Но Вовка смеялся и цеплялся за спинку кровати:
– А я очень даже хочу простудиться и не пойти в школу. Мне там не нравится.
Он все-таки забрался на кровать и устроился на уголке маминой подушки. Люба поинтересовалась:
– А почему тебе не нравится в школе? Раньше ты ничего не говорил.
– Потому что они меня называют Зеэвом, а мне это не нравится.
– А какое имя тебе нравится?
– Мне нравится,– с готовностью начал дурачиться Вовка,– мне нравится «солнце мое ясное» и «зайчик мой беленький». Так ты меня называла, когда я был маленький, а учительница так не называет.
Люба рассмеялась. Пока она спала, на улице прошел дождь, и заблудившиеся капельки неспешно спускались по оконному стеклу. Октябрьский дождь, настоянный на запахах позднего лета и пустынном зное хамсина [3].
– А папа придет и скажет, что мы зря помыли окна,– теперь никто этого не увидит.
– Вы двое грязнуль.
– Нет. Мы просто рационализаторы! – гордо ответил Вовка, вспомнив, как отец говорил, что мыть окна перед дождями не рационально.

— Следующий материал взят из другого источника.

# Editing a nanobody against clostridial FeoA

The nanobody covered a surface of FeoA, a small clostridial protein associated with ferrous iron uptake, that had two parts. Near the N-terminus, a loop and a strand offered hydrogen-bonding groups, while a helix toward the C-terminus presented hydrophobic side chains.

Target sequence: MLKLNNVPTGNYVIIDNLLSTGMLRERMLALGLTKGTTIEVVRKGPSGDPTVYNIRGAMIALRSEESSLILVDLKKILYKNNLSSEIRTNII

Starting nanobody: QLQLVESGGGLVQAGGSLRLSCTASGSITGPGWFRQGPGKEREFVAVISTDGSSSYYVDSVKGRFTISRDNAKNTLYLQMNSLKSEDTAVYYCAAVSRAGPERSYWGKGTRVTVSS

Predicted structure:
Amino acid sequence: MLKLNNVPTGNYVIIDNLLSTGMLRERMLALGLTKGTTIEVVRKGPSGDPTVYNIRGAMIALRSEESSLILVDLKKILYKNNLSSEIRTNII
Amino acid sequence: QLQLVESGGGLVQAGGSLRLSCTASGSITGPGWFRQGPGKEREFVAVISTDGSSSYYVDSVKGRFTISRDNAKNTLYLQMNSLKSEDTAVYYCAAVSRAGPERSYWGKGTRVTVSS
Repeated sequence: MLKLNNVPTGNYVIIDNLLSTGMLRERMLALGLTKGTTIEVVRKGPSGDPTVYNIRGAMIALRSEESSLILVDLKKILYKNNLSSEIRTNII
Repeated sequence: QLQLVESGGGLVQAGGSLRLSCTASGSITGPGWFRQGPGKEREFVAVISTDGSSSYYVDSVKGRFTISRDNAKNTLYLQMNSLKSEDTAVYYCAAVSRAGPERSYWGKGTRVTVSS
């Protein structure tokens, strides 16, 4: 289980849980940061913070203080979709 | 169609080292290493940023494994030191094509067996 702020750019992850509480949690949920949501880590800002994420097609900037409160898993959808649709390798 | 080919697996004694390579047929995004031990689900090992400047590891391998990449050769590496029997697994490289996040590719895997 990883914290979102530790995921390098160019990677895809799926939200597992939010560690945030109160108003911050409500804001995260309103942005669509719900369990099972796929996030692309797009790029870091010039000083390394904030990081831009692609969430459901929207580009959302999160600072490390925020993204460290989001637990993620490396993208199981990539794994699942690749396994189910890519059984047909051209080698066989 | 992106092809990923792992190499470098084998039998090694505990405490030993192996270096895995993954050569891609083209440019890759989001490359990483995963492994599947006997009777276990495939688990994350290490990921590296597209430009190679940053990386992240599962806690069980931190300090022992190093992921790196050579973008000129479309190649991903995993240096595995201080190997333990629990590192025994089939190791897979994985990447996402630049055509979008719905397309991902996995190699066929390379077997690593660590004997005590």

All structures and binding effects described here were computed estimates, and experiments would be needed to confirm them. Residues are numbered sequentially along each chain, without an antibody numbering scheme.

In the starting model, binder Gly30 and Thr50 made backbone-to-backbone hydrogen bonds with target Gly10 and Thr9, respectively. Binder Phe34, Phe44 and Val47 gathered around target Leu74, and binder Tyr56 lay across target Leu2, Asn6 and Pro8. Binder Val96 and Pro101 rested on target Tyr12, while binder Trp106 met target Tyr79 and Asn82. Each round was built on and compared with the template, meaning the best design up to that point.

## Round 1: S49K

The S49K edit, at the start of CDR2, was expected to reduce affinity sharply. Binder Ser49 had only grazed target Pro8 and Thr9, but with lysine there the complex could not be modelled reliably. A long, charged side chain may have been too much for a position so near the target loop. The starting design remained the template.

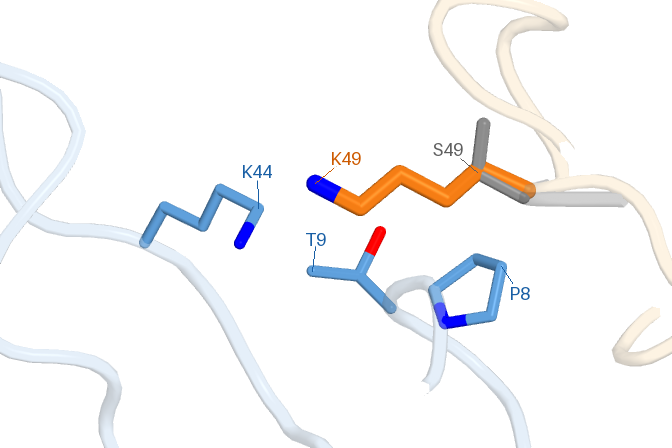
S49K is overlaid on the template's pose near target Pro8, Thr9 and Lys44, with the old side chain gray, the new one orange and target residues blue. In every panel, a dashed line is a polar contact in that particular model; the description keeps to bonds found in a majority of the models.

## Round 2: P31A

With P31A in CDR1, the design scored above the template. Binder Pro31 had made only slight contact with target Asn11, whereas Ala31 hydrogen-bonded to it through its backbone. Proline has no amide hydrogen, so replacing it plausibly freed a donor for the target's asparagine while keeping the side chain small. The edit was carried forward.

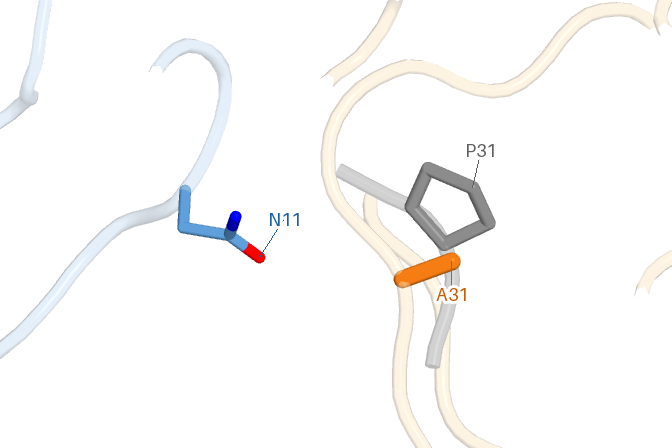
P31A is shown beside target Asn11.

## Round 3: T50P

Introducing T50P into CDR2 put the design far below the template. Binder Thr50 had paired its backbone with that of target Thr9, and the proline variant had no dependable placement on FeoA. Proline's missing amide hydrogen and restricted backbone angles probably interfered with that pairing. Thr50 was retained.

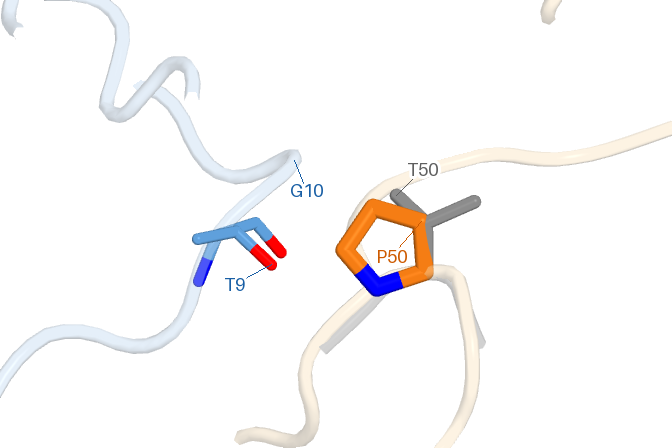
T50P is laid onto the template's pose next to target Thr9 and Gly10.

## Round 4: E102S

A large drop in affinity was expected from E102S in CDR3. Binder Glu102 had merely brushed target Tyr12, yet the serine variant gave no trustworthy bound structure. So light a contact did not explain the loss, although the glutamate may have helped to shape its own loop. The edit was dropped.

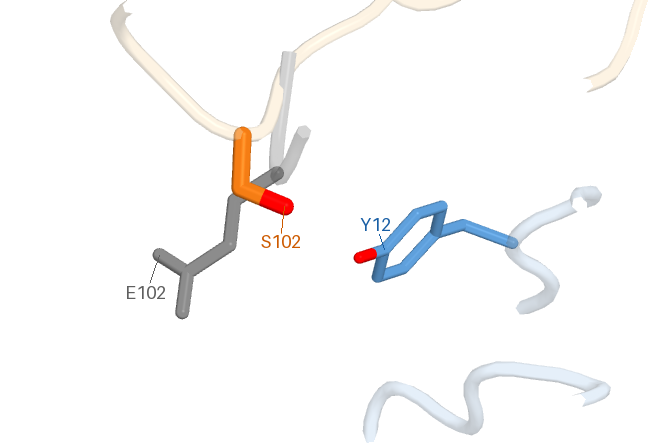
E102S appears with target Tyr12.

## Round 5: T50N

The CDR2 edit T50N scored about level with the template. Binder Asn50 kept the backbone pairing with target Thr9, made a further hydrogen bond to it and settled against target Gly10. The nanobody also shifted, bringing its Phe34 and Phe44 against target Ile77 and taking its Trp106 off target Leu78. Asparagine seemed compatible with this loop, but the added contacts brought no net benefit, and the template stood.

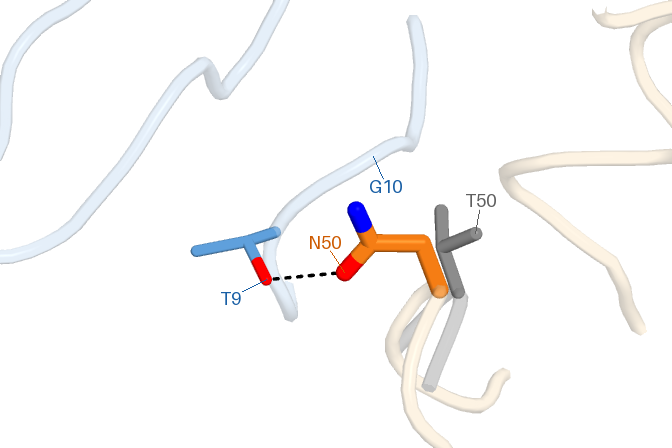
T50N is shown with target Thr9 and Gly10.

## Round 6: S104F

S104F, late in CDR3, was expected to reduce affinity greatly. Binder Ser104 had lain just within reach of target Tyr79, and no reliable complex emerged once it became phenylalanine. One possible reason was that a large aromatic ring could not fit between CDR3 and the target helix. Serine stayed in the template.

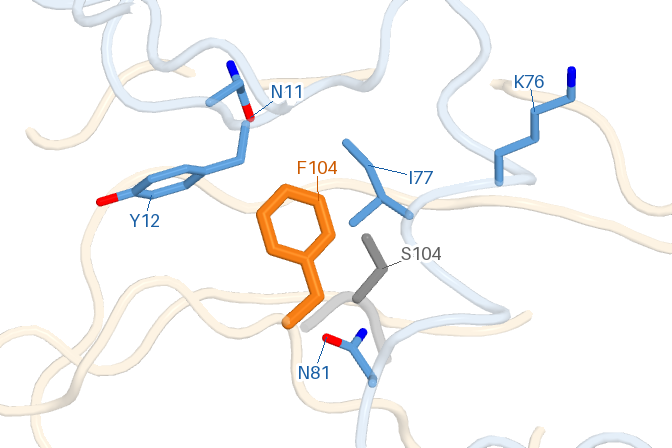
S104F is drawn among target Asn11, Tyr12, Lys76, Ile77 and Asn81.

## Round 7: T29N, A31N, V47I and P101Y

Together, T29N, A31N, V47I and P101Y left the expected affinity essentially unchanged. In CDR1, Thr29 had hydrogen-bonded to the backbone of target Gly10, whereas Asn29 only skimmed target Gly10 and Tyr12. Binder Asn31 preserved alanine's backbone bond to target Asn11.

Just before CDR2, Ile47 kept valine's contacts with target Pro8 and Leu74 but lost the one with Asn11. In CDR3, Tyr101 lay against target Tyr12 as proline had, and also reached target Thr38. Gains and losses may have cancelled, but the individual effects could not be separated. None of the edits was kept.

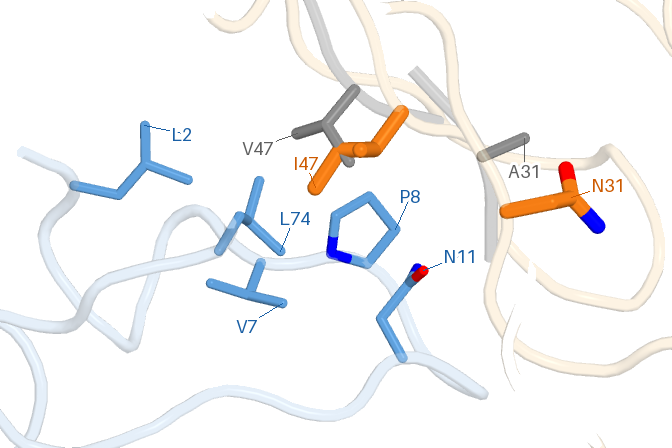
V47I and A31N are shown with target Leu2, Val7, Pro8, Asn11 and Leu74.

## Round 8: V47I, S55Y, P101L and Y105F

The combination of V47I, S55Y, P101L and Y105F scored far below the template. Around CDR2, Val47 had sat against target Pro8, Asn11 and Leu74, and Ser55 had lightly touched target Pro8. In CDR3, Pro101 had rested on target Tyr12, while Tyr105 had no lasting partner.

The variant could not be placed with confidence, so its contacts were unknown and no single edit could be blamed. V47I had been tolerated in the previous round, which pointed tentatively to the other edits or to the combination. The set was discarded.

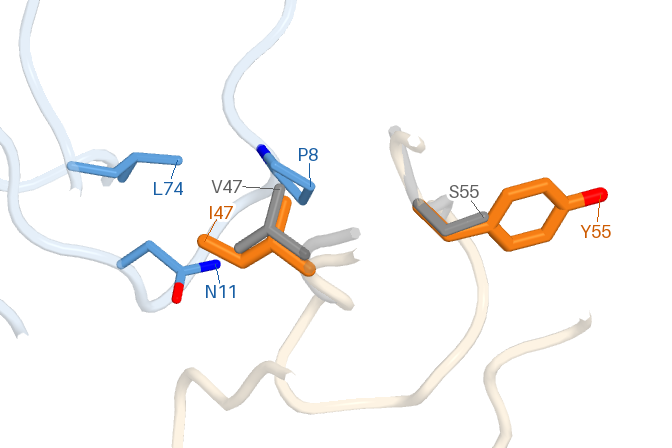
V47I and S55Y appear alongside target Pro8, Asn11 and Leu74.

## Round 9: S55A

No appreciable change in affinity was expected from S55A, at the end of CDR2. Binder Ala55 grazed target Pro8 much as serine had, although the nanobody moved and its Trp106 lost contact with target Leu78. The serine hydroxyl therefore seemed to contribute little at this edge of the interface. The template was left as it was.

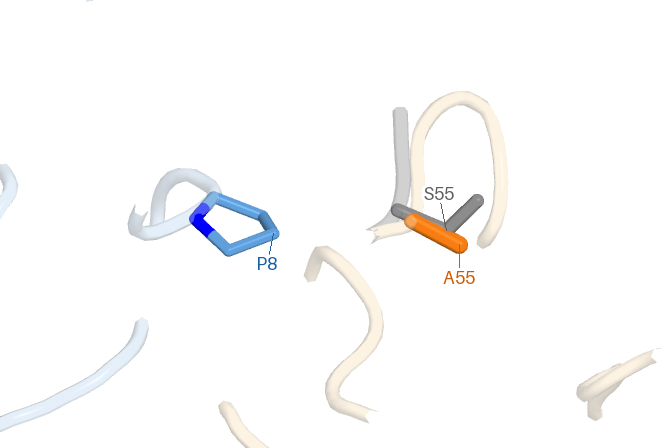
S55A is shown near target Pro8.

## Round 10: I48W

Он устроился поперек кровати у Любы в ногах и явно хотел пощекотать ее. Люба видела это по глазам.
– Брысь! – предупредила она.
– Нет, мамочка, нет,– испугался Вовка,– я ничего такого не думал! И не выгоняй меня!
Он опять уткнулся в нее и замурлыкал на иврите какую-то детсадовскую песенку.
– Мама, а кто такой «гой»? – спросил он.
Люба от неожиданности приподнялась:
– А где ты слышал такое слово, сынок?
– Так Шарон меня называет.
– А кто это Шарон?
– Это такой мальчик в нашем классе. Он говорит, что я – гой, а гой – это не еврей. Разве это правильно, мама?
– Нет, сынок, это неправильно.
– Я так и думал,– продолжал размышлять Вовка.– Если бы я был гой, то я был бы араб, а так я просто мальчик.
– Ты просто мальчик,– согласилась Люба,– мой сын, и не слушай никакого Шарона.
– Нет, я его побью, если он мне опять так скажет.
Ничего более педагогичного, чем «драться нельзя», Люба не придумала. Придет Алеша, решила она, и они вместе попытаются объяснить Вовке то, что им самим давно кажется понятным и решенным.